同時に、ディープラーニングには背景知識を組み込むための優れた方法がありません。システムは「財布」「安全な場所」という単語が似たような文(「彼はお金を財布に入れた」「彼はお金を安全な場所に置いた」)に出現することを予測することはできますが、それを人々が自分の所有物を守りたがるという事実と関連付ける方法がありません。

認知心理学の言葉で言えば、文章を読むときに行うことは、文章が言っていることの意味の認知モデルを構築することです。たとえば、 『Farmer Boy』の一節を読んでいると、物語に出てくるすべての人物、物、出来事とそれらの関係性、つまりアルマンゾ、財布、トンプソン氏、そしてアルマンゾがトンプソン氏に話しかける出来事、トンプソン氏が叫んでポケットを叩く出来事、トンプソン氏がアルマンゾから財布をひったくる、といった出来事などについて、徐々に脳内に心的表象を構築していきます。文章を読んで認知モデルを構築した後で初めて、物語に関して行うすべてのこと、つまり物語に関する質問に答えたり、ロシア語に翻訳したり、図解したり、あるいは単に後のために覚えておくなどが可能になります。

2013年、DeepMindが認知モデルなしでAtariのゲームをプレイするシステム(しばしば人間よりも上手かった)を開発し、Googleに5億ドル以上で売却して以来、認知モデルは時代遅れになった。しかし、固定ルールで選択肢が限られているゲームで有効な手法は、読書には通用しない。認知モデルなしで動作するGPT-2による模擬散文は面白いが、真の読解力とは程遠い。

結局のところ、統計は現実世界の理解に取って代わるものではないからです。

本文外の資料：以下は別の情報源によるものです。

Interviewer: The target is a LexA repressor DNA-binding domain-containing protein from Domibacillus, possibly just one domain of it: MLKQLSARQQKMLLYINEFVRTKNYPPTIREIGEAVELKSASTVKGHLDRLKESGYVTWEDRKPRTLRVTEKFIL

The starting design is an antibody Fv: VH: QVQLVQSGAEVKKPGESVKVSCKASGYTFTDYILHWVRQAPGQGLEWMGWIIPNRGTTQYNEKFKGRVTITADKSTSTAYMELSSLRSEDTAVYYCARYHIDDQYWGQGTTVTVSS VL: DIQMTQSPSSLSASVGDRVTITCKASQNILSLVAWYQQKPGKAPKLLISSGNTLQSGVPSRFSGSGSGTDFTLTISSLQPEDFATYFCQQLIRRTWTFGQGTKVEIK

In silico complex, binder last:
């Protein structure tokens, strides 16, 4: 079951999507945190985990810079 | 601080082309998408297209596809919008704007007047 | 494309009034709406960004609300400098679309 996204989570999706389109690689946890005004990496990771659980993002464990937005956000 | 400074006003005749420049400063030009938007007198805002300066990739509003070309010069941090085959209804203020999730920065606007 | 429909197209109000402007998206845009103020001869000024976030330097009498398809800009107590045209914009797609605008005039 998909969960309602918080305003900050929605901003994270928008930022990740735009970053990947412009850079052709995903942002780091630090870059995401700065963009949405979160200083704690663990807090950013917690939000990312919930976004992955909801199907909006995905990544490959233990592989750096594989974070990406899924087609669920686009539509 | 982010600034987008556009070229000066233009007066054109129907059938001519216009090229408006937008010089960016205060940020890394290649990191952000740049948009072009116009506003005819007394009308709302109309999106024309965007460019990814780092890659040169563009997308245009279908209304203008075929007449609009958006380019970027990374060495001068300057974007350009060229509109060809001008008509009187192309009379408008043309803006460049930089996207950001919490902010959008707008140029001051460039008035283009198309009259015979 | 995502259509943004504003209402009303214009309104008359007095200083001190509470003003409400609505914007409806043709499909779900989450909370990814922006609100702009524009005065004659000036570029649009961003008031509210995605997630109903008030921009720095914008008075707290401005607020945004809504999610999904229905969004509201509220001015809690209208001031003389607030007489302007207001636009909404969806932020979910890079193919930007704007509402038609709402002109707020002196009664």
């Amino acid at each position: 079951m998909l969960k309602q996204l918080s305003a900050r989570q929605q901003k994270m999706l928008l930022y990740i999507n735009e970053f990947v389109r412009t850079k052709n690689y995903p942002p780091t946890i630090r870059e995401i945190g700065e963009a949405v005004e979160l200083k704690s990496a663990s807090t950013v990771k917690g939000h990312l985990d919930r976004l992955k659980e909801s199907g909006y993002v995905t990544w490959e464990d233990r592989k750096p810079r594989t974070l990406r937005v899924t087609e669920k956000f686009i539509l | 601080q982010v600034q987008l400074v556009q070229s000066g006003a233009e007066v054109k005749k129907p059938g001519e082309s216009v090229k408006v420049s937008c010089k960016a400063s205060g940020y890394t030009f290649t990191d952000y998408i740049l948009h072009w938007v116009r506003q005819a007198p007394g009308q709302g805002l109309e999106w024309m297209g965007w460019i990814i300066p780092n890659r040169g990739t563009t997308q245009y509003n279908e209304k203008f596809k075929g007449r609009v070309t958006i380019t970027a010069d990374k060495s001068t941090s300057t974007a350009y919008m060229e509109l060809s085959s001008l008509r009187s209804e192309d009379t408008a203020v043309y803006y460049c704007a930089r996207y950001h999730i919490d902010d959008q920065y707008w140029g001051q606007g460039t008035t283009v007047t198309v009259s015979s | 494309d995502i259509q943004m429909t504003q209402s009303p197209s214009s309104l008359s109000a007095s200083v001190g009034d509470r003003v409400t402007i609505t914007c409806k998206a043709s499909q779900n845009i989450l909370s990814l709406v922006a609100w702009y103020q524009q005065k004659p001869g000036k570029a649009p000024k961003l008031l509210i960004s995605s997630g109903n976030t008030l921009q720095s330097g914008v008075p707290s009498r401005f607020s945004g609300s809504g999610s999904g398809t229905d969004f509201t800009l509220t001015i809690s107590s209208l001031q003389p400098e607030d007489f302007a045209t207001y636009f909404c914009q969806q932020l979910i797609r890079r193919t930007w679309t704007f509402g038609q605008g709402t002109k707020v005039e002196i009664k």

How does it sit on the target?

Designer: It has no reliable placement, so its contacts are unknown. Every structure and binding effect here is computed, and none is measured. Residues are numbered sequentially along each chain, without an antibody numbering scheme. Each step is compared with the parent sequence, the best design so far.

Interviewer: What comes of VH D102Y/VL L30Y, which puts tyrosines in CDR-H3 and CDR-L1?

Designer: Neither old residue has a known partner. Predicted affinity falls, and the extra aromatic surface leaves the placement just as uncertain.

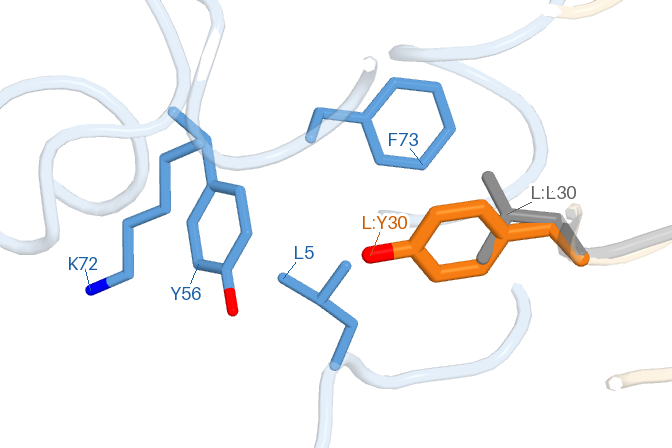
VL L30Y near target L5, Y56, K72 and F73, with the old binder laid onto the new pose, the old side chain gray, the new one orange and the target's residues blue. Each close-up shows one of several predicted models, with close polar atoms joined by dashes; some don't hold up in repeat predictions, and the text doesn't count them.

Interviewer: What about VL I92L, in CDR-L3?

むしろ、現在のAIプログラムを支える統計計算と、システムが読み取ろうとしているものを実際に理解するために必要な認知モデルの構築との間には、根本的な不一致が存在します。

機械がより良い結果を出すことは不可能だとは思っていません。しかし、単なる量的改善、つまりデータの増加、ニューラルネットワークの層の増加、そしてそれらのネットワークを稼働させる強力なマシンのネットワーククラスター内のコンピューターの増加だけでは、十分ではありません。

むしろ、人間の認知心理学にヒントを得て、推論と機械が解釈できる常識を作り出すという課題を中心とした、まったく新しいアプローチをとるべき時が来ていると考えています。

読書とは統計だけではありません。知識を統合することです。つまり、既に知っていることと著者が伝えようとしていることを組み合わせることです。子供たちはそれを日常的にこなしていますが、機械はまだできていません。